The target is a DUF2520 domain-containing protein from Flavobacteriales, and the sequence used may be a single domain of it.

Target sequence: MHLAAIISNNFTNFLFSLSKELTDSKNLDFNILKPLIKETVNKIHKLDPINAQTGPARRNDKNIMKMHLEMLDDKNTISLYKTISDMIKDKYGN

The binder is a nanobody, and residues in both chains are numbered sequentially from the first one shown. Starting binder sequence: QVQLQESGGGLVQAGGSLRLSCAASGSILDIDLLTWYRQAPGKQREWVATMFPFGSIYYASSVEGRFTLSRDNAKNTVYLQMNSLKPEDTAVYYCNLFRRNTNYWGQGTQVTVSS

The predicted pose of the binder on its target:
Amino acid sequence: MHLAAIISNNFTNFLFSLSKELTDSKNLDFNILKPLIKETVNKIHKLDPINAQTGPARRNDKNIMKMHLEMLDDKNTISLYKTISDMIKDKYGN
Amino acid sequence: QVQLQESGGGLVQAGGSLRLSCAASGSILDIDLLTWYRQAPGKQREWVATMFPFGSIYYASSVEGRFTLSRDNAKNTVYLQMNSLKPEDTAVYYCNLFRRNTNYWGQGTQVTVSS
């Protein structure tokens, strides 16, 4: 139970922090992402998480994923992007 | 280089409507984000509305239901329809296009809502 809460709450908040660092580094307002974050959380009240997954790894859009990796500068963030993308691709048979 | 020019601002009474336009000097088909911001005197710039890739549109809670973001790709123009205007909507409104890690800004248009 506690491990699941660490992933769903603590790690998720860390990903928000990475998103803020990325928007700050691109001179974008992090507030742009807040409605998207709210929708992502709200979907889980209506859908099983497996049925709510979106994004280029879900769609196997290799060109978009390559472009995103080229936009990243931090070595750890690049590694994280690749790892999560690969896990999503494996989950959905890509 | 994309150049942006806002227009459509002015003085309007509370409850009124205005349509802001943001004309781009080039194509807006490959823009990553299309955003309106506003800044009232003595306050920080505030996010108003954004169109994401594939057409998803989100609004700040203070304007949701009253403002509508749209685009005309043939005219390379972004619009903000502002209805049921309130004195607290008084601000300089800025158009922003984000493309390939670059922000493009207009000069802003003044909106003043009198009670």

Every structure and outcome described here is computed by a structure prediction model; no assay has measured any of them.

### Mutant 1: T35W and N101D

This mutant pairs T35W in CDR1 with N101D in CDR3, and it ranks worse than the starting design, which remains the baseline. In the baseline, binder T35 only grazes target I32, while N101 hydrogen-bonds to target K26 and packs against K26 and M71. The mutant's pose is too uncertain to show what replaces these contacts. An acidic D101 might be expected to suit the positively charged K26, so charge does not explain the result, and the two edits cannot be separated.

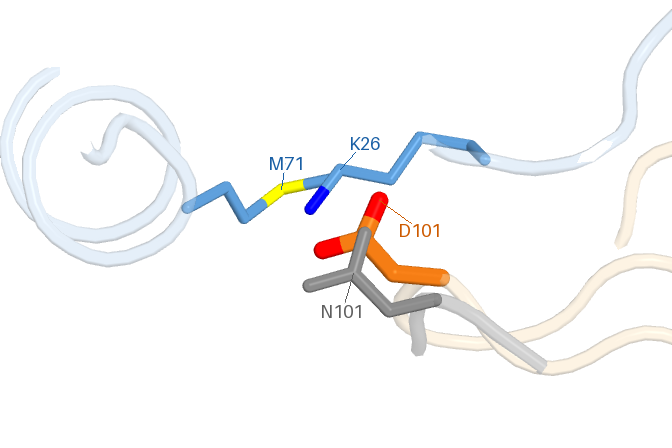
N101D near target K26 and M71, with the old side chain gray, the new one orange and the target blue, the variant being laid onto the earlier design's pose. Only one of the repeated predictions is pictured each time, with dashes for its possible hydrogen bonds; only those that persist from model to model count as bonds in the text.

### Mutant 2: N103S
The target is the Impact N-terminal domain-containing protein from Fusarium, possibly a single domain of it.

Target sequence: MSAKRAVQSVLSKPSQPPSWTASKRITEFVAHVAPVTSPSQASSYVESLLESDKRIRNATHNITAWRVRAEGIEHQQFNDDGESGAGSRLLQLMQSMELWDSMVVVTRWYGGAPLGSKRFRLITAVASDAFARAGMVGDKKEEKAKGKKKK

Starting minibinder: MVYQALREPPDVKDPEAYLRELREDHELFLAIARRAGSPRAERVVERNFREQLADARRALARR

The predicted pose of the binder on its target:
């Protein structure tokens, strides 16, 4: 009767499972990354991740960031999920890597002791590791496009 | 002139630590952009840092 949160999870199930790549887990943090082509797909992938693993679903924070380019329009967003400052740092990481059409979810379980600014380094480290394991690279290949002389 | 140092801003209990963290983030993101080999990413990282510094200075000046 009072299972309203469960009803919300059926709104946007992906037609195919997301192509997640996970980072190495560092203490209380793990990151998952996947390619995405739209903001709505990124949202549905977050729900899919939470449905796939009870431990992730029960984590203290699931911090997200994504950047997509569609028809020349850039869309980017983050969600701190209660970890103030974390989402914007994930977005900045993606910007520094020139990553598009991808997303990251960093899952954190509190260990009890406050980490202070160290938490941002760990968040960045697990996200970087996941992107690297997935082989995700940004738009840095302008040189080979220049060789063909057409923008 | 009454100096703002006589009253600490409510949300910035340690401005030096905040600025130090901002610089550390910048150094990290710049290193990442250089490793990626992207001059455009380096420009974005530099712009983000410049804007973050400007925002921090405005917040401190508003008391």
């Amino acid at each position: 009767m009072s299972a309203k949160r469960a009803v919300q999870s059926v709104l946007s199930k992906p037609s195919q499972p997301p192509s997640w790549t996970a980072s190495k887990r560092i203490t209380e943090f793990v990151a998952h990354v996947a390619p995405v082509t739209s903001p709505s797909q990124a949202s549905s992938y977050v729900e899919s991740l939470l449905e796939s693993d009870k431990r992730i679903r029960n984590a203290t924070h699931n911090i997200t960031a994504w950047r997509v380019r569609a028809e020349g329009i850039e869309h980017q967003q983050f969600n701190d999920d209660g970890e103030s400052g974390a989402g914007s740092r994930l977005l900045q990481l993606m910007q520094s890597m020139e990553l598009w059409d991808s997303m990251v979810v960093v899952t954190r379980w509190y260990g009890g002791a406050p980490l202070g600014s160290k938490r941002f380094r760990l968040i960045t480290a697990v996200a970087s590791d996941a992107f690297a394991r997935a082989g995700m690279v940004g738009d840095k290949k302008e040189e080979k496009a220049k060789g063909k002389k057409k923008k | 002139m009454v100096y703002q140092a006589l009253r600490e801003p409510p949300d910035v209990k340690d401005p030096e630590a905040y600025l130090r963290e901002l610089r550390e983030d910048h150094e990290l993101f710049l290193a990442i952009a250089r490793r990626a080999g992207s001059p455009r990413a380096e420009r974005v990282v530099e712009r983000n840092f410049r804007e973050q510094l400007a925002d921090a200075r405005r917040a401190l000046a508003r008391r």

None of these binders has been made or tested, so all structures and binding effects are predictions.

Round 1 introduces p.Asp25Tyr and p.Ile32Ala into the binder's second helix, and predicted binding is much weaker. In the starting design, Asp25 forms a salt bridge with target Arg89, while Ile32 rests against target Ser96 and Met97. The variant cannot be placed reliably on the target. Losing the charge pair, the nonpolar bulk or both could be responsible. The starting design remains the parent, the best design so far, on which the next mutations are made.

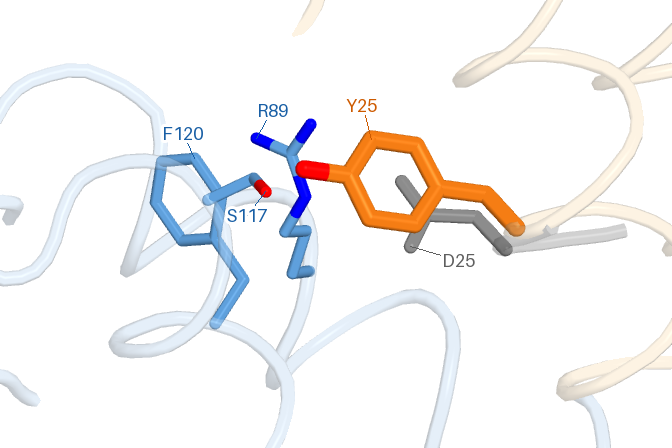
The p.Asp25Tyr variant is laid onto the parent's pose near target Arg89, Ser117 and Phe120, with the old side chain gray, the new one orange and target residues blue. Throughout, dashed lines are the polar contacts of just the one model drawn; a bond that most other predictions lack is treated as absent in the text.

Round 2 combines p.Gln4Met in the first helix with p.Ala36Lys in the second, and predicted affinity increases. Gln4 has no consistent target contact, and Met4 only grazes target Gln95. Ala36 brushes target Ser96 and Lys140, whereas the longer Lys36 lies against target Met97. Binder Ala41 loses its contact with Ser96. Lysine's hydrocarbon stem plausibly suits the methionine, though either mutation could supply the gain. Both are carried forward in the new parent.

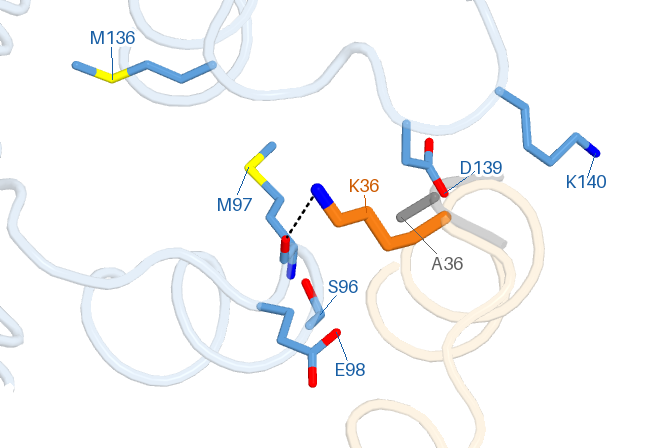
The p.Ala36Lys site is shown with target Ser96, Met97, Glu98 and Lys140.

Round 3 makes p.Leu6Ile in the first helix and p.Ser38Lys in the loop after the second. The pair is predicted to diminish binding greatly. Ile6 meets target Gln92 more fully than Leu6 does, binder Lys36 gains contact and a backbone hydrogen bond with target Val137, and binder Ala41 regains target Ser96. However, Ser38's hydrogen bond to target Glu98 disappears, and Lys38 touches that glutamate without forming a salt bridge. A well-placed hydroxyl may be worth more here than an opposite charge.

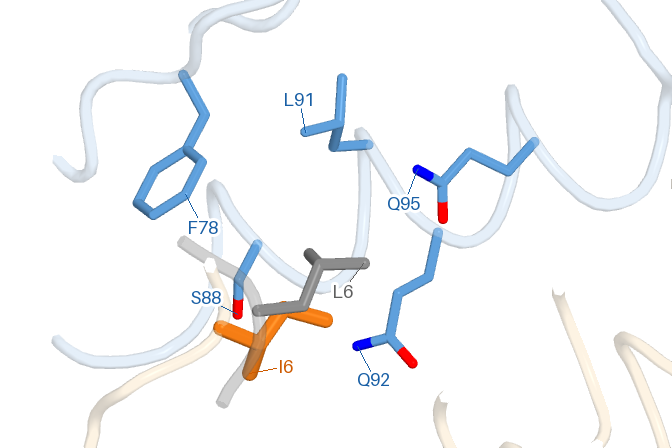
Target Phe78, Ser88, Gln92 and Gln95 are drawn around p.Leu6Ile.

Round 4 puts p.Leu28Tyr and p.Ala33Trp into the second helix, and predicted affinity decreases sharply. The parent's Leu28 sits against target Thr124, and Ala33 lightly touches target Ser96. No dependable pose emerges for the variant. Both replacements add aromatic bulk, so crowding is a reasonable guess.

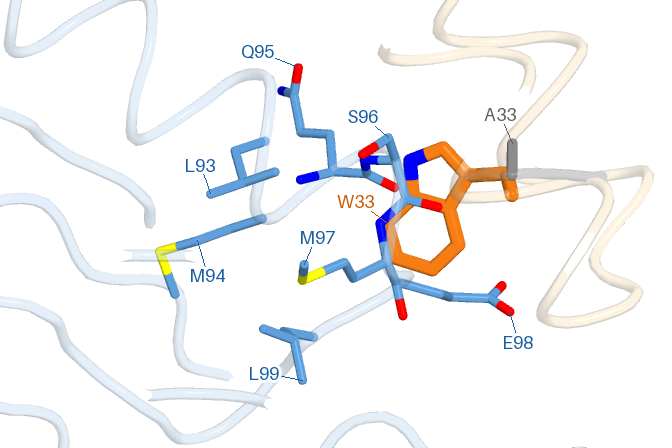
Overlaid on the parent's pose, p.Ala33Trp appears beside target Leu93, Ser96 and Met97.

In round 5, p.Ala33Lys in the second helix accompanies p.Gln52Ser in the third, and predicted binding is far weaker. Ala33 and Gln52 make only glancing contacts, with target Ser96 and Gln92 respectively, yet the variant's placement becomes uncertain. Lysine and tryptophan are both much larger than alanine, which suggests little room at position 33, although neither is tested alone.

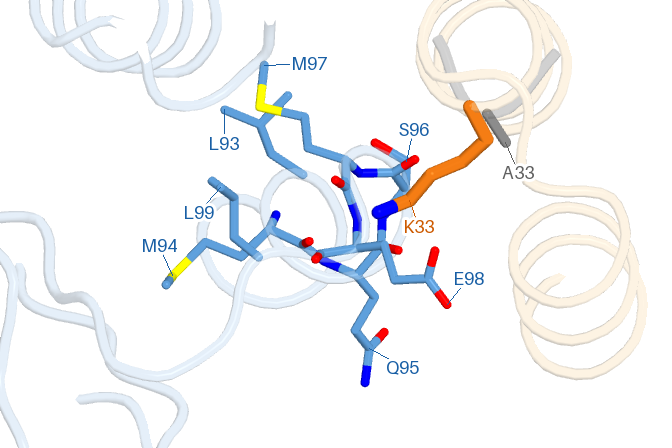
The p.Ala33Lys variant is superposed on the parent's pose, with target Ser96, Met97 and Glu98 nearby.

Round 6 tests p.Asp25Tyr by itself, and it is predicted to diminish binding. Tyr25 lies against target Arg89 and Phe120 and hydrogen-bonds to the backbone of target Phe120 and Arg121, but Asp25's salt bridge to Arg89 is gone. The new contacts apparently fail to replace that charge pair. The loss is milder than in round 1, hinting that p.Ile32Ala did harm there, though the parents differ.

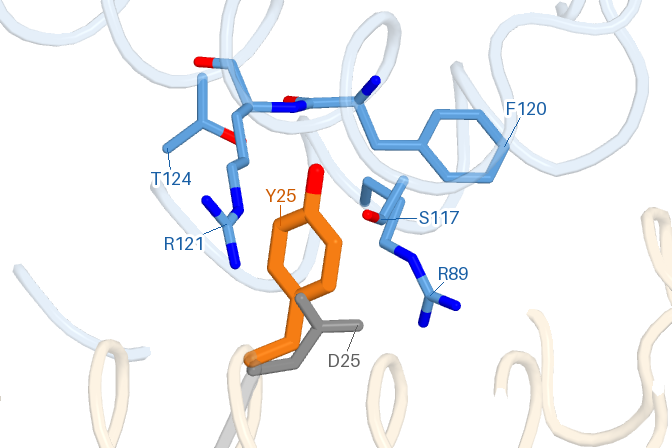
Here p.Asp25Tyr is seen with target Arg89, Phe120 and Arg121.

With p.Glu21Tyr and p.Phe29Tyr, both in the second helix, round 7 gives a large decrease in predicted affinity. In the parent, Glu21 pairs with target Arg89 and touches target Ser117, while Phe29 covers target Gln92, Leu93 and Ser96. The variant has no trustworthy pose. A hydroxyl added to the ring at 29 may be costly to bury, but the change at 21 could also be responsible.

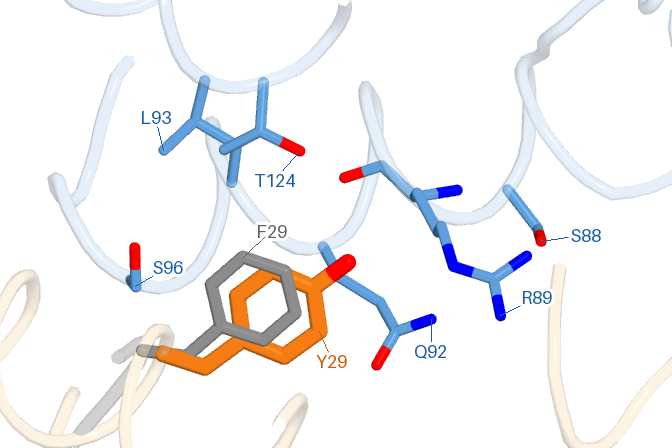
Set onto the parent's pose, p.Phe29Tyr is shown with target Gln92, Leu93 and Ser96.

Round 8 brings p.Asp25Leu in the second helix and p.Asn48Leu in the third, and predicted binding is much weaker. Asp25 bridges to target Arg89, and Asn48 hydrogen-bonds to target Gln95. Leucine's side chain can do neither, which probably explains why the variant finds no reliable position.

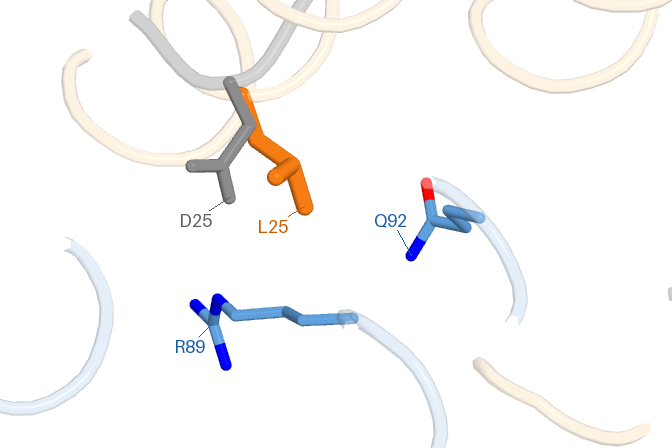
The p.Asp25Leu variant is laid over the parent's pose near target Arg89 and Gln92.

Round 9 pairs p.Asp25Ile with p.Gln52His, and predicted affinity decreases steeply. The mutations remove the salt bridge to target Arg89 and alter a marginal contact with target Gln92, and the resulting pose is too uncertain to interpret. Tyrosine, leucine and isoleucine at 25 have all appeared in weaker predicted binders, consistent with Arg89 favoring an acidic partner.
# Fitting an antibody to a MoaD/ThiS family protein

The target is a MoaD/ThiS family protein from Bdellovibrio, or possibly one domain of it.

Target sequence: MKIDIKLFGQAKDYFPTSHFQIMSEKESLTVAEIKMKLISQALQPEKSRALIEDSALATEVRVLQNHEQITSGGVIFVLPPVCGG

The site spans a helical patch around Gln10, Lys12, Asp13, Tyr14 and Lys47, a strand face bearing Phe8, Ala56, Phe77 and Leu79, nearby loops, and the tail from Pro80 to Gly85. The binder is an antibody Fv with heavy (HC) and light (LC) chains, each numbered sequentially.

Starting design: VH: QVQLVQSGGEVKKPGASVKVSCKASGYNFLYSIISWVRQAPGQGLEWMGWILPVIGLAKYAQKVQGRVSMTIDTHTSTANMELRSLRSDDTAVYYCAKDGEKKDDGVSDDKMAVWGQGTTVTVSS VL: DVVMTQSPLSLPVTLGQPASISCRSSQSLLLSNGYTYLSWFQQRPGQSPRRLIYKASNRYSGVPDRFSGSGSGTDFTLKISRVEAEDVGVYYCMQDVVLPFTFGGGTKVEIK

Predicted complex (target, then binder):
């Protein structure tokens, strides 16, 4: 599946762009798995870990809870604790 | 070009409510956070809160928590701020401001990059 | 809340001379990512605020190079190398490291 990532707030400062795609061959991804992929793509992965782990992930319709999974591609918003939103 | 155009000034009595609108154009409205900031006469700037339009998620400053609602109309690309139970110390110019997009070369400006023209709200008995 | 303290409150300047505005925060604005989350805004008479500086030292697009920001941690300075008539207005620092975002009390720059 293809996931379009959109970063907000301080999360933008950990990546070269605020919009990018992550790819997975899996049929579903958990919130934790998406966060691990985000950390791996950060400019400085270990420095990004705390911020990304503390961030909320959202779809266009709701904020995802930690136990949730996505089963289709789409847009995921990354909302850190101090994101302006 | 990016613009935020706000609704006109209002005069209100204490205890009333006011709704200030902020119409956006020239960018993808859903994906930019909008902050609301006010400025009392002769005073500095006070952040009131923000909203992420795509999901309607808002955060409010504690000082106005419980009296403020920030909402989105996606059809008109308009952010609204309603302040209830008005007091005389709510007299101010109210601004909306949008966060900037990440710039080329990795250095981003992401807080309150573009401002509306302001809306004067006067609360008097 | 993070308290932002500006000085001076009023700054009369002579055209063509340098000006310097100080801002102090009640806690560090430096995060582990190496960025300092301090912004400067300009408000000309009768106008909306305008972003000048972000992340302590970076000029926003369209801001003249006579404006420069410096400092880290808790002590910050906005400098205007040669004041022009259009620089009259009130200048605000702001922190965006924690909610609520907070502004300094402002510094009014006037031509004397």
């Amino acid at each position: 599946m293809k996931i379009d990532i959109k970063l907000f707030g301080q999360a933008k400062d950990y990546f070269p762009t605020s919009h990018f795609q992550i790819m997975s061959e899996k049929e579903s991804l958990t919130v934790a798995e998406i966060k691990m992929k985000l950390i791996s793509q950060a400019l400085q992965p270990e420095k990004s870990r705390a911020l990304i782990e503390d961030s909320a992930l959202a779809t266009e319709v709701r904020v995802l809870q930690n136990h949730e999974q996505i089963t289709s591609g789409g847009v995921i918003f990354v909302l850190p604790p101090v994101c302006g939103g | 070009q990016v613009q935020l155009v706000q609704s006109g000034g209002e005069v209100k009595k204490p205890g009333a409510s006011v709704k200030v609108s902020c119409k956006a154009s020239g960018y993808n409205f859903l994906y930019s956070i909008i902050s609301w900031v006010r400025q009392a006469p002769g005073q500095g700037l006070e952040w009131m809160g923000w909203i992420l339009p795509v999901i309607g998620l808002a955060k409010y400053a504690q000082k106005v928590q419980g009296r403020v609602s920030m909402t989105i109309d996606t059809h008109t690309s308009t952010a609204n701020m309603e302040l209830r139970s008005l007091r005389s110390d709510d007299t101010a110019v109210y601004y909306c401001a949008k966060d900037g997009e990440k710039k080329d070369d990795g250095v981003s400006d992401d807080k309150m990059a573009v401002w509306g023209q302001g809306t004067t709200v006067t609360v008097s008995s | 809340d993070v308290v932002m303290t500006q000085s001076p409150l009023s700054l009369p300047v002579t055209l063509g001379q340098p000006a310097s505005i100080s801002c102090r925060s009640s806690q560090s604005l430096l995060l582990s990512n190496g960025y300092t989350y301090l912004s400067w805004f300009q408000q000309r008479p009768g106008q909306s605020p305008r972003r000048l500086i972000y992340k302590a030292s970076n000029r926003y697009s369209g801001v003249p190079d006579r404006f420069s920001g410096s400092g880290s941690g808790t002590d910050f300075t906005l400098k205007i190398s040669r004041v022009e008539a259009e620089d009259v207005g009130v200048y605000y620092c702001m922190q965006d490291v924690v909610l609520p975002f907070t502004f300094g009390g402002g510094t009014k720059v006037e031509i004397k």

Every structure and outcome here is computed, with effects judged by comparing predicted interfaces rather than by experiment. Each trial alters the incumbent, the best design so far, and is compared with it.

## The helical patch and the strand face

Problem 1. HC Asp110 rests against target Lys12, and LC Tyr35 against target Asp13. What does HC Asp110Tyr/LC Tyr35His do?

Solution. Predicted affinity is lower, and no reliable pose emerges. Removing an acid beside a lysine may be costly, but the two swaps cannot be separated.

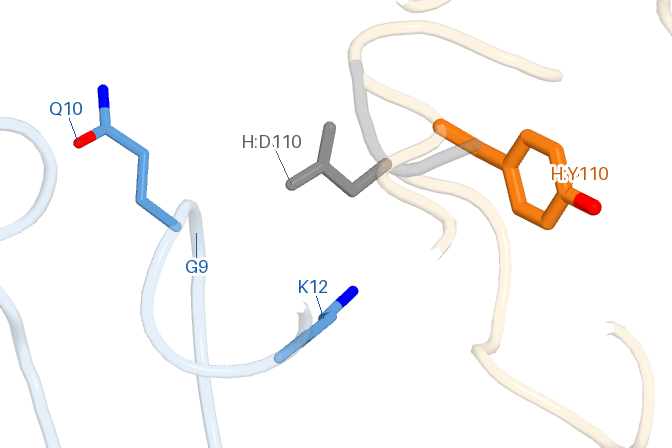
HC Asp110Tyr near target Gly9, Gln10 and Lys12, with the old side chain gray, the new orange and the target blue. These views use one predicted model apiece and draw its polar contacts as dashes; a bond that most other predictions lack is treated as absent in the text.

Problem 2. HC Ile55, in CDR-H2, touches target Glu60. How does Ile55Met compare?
• • • • • • •
Please give again the lines above between the line holding "Predicted complex (target, then" and the line holding "16, 4: 599946762009798995870990809870604790", inclusive, exactly as they are and with nothing added.

Predicted complex (target, then binder):
């Protein structure tokens, strides 16, 4: 599946762009798995870990809870604790 | 070009409510956070809160928590701020401001990059 | 809340001379990512605020190079190398490291 990532707030400062795609061959991804992929793509992965782990992930319709999974591609918003939103 | 155009000034009595609108154009409205900031006469700037339009998620400053609602109309690309139970110390110019997009070369400006023209709200008995 | 303290409150300047505005925060604005989350805004008479500086030292697009920001941690300075008539207005620092975002009390720059 293809996931379009959109970063907000301080999360933008950990990546070269605020919009990018992550790819997975899996049929579903958990919130934790998406966060691990985000950390791996950060400019400085270990420095990004705390911020990304503390961030909320959202779809266009709701904020995802930690136990949730996505089963289709789409847009995921990354909302850190101090994101302006 | 990016613009935020706000609704006109209002005069209100204490205890009333006011709704200030902020119409956006020239960018993808859903994906930019909008902050609301006010400025009392002769005073500095006070952040009131923000909203992420795509999901309607808002955060409010504690000082106005419980009296403020920030909402989105996606059809008109308009952010609204309603302040209830008005007091005389709510007299101010109210601004909306949008966060900037990440710039080329990795250095981003992401807080309150573009401002509306302001809306004067006067609360008097 | 993070308290932002500006000085001076009023700054009369002579055209063509340098000006310097100080801002102090009640806690560090430096995060582990190496960025300092301090912004400067300009408000000309009768106008909306305008972003000048972000992340302590970076000029926003369209801001003249006579404006420069410096400092880290808790002590910050906005400098205007040669004041022009259009620089009259009130200048605000702001922190965006924690909610609520907070502004300094402002510094009014006037031509004397």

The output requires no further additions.